Stage two investigated the performance of a single assembly with reflective boundary conditions by using the cross-sections from four axial levels from SP in DYN3D. From a purely neutronic perspective, the SCALE-POLARIS/DYN3D was not able to capture the axial power distribution in as much detail as required for the highly heterogeneous problem and this was identified to be due to the assumptions when splitting the axial geometry into the traditionally used four levels. Further improvements with the axial power profile shape and a reduction in K_eff variation were achieved by dividing the bottom level into more sections. A hot full power analysis was performed, and SCALE-POLARIS/DYN3D’s average fuel temperature and water density were in a good agreement with the high-fidelity methods and the axial power profile shape became closer to the high-fidelity methods. It was noted that SCALE-POLARIS/DYN3D did not produce the same water temperatures, yet matched the water density, which implies that the code used different water property data. Using the SCALE-POLARIS/DYN3D, a new fully coupled approach for the burnup case has been delivered for the investigated fuel assembly which significantly differs from both pure neutronic results.

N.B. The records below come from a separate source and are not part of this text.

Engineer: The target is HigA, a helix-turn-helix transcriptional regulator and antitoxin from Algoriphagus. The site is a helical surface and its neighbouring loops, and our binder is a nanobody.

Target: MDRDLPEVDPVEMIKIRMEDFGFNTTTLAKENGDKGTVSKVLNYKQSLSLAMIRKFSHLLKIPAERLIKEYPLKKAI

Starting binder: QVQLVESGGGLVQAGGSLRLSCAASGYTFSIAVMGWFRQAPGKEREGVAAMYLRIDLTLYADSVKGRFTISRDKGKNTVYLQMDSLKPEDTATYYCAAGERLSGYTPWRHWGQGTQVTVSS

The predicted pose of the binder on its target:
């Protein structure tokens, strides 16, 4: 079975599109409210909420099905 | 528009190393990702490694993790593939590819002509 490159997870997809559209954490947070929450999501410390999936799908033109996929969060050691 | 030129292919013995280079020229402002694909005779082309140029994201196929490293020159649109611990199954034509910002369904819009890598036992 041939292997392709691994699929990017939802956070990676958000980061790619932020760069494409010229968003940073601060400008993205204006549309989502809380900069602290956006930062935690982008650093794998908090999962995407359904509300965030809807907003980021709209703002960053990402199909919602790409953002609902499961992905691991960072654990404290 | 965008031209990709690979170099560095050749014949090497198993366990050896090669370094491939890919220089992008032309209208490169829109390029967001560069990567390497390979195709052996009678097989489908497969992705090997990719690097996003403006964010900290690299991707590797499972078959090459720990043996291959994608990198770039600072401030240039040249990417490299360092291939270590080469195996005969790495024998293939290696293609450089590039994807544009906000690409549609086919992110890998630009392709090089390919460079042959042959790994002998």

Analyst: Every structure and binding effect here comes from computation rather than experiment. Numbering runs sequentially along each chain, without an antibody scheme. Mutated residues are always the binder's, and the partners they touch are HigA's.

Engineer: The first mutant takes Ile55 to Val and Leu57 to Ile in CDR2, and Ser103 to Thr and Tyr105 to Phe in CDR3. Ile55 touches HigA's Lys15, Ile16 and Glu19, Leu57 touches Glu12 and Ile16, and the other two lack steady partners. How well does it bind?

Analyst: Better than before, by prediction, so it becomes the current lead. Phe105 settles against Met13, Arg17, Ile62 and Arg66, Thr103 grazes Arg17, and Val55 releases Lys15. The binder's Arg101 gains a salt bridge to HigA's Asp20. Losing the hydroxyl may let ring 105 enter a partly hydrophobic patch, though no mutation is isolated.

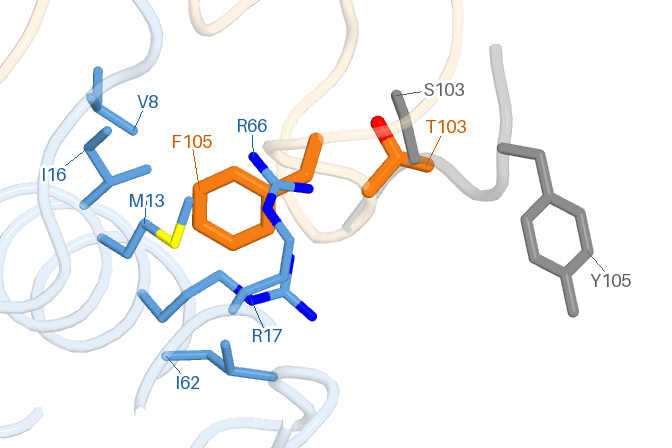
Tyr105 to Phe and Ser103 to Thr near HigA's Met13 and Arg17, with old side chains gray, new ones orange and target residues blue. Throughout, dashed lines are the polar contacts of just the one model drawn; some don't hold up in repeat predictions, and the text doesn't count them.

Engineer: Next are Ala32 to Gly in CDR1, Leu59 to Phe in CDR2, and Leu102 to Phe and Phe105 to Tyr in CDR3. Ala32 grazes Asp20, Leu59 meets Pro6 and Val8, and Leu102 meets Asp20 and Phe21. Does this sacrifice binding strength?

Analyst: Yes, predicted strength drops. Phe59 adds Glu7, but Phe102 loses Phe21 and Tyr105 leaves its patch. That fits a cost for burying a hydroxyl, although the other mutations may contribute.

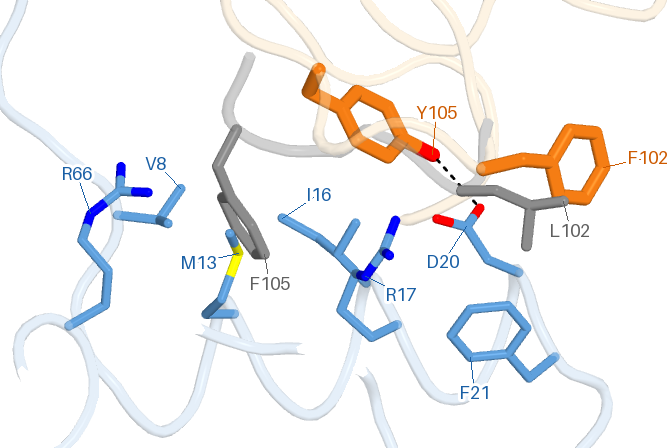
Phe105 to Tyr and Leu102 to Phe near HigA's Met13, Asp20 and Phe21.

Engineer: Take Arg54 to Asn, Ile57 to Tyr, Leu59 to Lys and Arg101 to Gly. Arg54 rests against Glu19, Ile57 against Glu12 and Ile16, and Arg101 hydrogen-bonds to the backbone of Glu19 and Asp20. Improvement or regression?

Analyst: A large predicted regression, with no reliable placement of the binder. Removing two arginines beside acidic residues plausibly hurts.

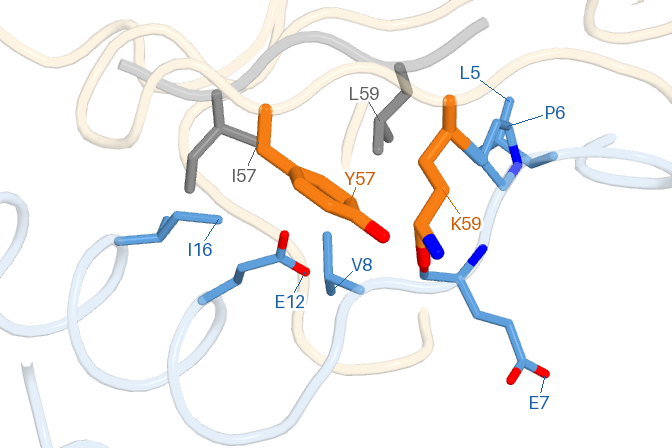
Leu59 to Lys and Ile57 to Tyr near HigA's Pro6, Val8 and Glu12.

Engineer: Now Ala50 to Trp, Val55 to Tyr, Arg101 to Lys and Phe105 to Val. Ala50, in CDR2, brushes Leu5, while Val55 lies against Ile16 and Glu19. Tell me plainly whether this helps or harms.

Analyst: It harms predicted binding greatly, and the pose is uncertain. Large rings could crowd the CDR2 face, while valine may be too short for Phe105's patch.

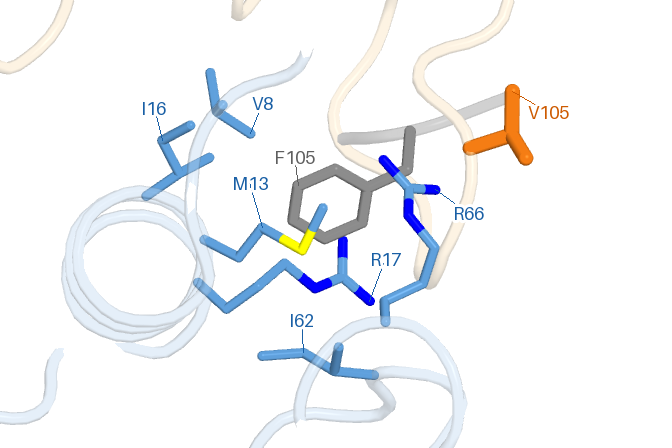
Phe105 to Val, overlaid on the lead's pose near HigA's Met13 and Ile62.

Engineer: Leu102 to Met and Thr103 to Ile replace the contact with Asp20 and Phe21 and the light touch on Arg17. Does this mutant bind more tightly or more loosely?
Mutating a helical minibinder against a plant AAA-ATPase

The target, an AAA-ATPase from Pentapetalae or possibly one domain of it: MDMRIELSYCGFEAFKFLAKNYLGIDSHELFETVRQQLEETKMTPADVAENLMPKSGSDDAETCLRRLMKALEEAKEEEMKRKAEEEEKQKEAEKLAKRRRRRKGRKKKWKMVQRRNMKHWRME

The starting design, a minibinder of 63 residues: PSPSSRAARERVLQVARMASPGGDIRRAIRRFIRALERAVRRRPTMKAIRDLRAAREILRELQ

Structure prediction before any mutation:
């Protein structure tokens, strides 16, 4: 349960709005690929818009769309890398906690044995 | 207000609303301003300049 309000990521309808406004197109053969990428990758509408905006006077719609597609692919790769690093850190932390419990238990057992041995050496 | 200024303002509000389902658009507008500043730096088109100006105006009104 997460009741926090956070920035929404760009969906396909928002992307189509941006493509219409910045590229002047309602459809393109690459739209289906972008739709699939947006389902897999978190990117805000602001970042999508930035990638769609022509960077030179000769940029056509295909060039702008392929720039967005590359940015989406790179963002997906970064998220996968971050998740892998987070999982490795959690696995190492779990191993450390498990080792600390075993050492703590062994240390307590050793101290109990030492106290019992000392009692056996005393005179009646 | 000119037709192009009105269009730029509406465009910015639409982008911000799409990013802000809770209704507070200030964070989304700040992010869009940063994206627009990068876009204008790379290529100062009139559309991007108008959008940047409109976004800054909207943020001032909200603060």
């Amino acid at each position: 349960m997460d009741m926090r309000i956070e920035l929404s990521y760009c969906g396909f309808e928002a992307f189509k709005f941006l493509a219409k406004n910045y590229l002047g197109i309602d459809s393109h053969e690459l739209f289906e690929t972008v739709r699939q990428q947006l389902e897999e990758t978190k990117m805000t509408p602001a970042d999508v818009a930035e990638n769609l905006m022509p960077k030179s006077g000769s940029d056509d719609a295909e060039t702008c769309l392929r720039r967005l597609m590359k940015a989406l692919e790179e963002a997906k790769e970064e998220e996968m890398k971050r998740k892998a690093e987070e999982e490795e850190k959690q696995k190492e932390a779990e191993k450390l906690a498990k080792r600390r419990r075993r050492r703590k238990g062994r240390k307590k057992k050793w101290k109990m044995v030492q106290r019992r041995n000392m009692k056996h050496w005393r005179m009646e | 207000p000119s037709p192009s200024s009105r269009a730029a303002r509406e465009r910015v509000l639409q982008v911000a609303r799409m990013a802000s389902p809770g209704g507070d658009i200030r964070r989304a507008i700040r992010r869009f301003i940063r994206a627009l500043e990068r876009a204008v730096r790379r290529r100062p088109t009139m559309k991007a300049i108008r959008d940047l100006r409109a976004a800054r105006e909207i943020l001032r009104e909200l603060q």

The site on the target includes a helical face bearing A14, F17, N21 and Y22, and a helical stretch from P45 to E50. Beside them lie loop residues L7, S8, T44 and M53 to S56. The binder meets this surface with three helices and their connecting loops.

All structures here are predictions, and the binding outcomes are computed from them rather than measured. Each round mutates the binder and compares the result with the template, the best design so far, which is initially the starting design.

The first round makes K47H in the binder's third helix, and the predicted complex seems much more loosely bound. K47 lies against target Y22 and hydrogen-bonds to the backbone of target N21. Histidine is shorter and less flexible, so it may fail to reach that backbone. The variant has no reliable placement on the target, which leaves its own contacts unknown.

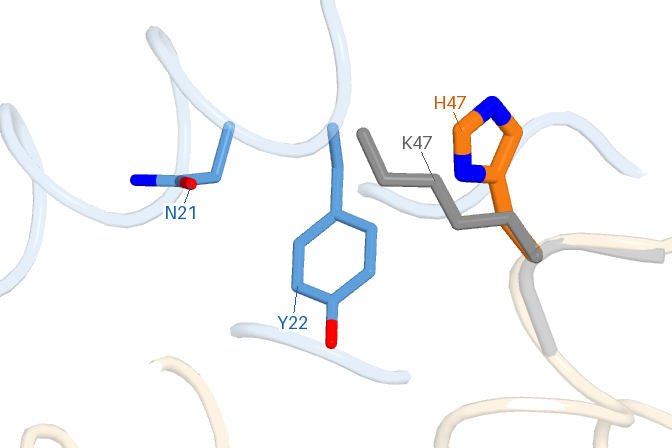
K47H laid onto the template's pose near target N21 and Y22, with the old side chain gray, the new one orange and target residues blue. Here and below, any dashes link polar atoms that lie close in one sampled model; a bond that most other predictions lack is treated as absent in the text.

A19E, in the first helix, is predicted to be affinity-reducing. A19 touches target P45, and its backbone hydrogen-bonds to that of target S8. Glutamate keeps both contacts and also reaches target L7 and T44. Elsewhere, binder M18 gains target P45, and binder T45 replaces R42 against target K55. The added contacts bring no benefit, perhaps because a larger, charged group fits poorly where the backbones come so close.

Stage three investigated a full core supercell arrangement based upon the ABWR design. This stage highlighted that the burnup procedures of the individual assemblies provided large discrepancies between the two software tools and the axial power profile transition within Serpent varied significantly compared to DYN3D. These discrepancies are attributed to the long-term implications of the different power shapes between the methods, which will have an accelerated affect due to depletion. SCALE-POLARIS/DYN3D overestimated the power within the hottest fuel assemblies, which provided a slightly more conservative approach towards the modelling high fidelity approach; however, this was determined to be due to the fortunate arrangement of the core layout and this trend would not hold. Unfortunately, the third study could not provide a converged fully coupled Serpent/CTF model. Due to the large variations within the burnup procedure, this work has identified that the assemblies used within the equilibrium core layout could be significantly different when using industrial methods compared to high fidelity methods. At the time of writing, there is no solution to resolve the coupling errors of the full core analysis; however, it is assumed that these discrepancies of the full core model will be magnified and will have an impact on the safety parameter assumptions we make within BWR safety analysis.

Finally, a possible way to overcome the mentioned problems with the help of the novel multiscale and multi physics approach is proposed to support the future development of a more accurate industrial approach with acceptable computational demand.

7. Further Work

This work has identified that the materials used within an equilibrium core can be significantly different to those predicted by industrial methods. Due to limitations in the convergence of the high-fidelity method, the severity of these impacts could not be investigated in all detail; however, the power level profile is likely to be broadened from early indications. This could have a positive effect, due to the reduced peaking of the fuel axial power profile, but this must be established with further work. Thus, it would be ideal to apply the newly developed tools of the CASL project (even if this will require massive computational resources) to this kind of analysis to create reference solutions for the upgrading of industrial tools for BWR analysis.